▶ [Directions]:
Below are the records; locate each line with the word "which" and copy it.

▶ [Data supplied]:
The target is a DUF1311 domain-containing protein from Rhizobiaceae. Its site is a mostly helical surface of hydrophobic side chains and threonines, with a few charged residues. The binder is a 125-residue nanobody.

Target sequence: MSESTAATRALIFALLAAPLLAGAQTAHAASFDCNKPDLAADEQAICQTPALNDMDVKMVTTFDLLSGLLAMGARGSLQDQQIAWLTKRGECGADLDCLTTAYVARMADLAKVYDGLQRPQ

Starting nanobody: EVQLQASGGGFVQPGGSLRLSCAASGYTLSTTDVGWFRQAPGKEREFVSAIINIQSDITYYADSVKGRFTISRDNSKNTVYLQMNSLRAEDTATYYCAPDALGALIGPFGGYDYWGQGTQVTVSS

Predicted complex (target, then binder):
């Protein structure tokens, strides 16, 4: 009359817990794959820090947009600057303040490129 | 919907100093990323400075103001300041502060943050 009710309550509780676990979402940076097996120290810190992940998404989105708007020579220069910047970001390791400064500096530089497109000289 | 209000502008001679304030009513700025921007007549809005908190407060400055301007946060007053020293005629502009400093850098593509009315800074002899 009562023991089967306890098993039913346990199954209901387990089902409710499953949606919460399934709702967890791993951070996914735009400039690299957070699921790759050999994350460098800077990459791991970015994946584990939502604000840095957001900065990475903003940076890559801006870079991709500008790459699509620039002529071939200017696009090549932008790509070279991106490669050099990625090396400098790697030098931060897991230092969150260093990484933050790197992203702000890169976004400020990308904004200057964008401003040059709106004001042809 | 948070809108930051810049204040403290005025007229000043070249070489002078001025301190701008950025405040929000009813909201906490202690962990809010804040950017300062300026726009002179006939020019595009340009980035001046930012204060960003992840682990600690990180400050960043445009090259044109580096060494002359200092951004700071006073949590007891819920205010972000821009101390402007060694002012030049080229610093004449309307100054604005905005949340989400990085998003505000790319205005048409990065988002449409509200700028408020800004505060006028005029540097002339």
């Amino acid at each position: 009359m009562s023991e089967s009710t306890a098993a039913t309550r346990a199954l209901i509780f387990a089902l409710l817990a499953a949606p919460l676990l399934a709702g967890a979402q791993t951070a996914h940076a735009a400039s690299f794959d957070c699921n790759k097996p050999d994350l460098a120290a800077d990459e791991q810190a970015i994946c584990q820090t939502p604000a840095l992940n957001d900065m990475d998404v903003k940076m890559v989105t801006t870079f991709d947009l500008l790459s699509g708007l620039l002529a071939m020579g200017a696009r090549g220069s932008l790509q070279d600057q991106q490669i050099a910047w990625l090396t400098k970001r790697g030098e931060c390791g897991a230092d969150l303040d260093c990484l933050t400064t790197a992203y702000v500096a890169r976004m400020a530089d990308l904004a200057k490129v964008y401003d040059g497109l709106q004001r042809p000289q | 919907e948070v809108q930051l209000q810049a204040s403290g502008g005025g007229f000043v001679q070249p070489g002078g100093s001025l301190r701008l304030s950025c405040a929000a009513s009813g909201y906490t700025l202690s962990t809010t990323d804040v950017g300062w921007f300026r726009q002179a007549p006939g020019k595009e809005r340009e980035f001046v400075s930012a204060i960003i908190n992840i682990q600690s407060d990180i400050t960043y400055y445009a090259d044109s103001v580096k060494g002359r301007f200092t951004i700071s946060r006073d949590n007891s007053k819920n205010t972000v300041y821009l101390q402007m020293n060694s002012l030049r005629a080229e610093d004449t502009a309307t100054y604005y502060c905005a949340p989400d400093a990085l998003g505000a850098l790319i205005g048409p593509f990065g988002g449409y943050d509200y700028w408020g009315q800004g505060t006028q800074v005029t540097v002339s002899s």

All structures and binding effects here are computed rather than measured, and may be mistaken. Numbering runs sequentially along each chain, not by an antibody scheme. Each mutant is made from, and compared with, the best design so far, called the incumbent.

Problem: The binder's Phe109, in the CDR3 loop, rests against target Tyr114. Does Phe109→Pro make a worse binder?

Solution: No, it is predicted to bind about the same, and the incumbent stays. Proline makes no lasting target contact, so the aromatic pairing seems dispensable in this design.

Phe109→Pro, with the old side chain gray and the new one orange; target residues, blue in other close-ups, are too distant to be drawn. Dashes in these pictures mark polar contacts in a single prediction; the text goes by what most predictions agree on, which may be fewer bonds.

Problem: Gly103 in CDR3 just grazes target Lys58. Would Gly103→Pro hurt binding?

--

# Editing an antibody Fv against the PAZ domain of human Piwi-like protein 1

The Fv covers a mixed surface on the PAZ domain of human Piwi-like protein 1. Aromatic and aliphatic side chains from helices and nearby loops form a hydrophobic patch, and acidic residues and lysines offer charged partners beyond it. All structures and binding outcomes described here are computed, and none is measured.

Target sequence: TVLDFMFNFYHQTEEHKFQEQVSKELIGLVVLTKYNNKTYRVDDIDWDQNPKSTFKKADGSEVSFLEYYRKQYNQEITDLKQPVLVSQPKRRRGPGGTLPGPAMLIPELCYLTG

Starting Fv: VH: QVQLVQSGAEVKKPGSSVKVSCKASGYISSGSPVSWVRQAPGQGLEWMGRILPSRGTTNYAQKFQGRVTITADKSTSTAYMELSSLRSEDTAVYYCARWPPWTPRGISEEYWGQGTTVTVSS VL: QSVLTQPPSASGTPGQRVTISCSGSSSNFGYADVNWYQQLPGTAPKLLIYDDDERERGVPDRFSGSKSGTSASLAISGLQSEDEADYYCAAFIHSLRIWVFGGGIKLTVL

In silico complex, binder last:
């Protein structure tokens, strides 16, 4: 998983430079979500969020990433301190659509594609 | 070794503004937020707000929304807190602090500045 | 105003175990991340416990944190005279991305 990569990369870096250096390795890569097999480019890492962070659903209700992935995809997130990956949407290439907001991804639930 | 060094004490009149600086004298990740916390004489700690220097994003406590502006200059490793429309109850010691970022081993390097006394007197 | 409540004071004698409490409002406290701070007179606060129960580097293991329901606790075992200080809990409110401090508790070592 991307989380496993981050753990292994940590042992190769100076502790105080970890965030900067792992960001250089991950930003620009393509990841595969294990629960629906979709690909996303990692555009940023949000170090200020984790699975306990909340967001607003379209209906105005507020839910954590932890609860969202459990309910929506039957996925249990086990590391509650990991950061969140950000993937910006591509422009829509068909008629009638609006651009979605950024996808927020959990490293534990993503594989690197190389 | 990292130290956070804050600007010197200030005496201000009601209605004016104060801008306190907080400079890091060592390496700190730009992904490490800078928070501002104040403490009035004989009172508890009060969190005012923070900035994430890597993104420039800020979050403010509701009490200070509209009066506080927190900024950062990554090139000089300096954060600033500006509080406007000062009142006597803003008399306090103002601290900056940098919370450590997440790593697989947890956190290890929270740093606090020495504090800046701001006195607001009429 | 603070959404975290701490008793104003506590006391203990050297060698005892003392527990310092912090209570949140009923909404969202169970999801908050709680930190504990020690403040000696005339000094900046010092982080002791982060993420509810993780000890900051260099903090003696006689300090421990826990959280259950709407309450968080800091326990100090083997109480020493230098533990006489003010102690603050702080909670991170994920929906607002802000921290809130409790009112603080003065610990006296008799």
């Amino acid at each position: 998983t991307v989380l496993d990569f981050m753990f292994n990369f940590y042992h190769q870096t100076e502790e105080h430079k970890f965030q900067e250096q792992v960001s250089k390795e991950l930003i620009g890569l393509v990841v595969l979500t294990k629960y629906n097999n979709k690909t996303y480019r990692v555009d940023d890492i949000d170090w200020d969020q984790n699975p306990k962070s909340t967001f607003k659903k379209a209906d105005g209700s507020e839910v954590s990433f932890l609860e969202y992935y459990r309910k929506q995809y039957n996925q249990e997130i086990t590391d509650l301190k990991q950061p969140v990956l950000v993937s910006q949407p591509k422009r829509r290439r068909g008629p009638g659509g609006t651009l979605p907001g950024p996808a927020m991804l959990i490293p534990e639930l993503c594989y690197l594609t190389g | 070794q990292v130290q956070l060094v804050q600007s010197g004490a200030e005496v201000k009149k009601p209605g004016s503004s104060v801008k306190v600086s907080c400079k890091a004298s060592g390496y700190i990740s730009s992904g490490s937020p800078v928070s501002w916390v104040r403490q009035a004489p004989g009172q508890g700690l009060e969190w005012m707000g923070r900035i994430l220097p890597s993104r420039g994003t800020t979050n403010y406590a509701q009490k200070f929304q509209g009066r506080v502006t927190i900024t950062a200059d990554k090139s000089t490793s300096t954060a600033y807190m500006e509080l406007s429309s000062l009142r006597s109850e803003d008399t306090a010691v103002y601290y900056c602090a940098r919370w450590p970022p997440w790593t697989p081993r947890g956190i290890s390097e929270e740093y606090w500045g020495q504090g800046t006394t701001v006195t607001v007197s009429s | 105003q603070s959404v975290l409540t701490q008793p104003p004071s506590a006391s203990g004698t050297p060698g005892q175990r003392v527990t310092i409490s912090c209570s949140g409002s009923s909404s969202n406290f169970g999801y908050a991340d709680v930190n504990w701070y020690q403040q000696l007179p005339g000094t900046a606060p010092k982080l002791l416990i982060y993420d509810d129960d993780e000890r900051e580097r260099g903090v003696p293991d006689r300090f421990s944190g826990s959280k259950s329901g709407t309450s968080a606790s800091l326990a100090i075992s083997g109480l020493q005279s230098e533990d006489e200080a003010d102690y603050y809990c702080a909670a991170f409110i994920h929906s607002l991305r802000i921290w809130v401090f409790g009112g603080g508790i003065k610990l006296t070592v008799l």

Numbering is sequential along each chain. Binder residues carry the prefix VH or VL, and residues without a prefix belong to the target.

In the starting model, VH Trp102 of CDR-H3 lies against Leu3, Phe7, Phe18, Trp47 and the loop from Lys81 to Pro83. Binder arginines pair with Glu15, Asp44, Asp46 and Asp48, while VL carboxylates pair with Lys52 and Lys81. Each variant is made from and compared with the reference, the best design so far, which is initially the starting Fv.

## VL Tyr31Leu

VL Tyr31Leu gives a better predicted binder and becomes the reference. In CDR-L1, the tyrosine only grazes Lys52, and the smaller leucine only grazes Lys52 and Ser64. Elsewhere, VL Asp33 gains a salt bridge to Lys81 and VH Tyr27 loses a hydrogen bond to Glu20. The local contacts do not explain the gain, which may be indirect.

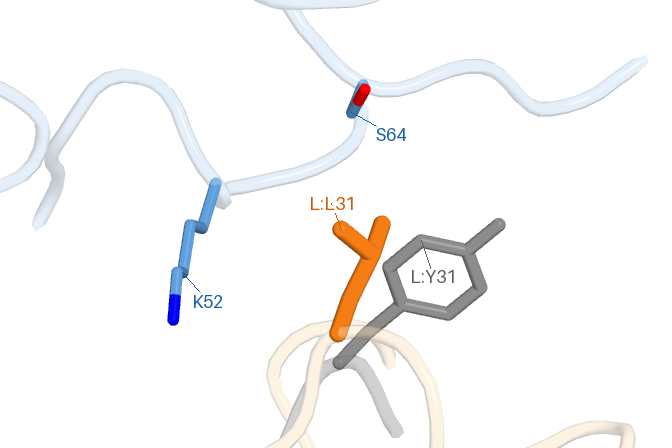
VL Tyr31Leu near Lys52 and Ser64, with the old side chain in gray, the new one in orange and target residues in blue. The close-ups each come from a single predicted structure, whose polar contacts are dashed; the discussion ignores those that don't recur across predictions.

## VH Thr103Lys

▶ [Solution for this exercise]:
Phe109→Pro, with the old side chain gray and the new one orange; target residues, blue in other close-ups, are too distant to be drawn. Dashes in these pictures mark polar contacts in a single prediction; the text goes by what most predictions agree on, which may be fewer bonds.
In the starting model, VH Trp102 of CDR-H3 lies against Leu3, Phe7, Phe18, Trp47 and the loop from Lys81 to Pro83. Binder arginines pair with Glu15, Asp44, Asp46 and Asp48, while VL carboxylates pair with Lys52 and Lys81. Each variant is made from and compared with the reference, the best design so far, which is initially the starting Fv.
VL Tyr31Leu gives a better predicted binder and becomes the reference. In CDR-L1, the tyrosine only grazes Lys52, and the smaller leucine only grazes Lys52 and Ser64. Elsewhere, VL Asp33 gains a salt bridge to Lys81 and VH Tyr27 loses a hydrogen bond to Glu20. The local contacts do not explain the gain, which may be indirect.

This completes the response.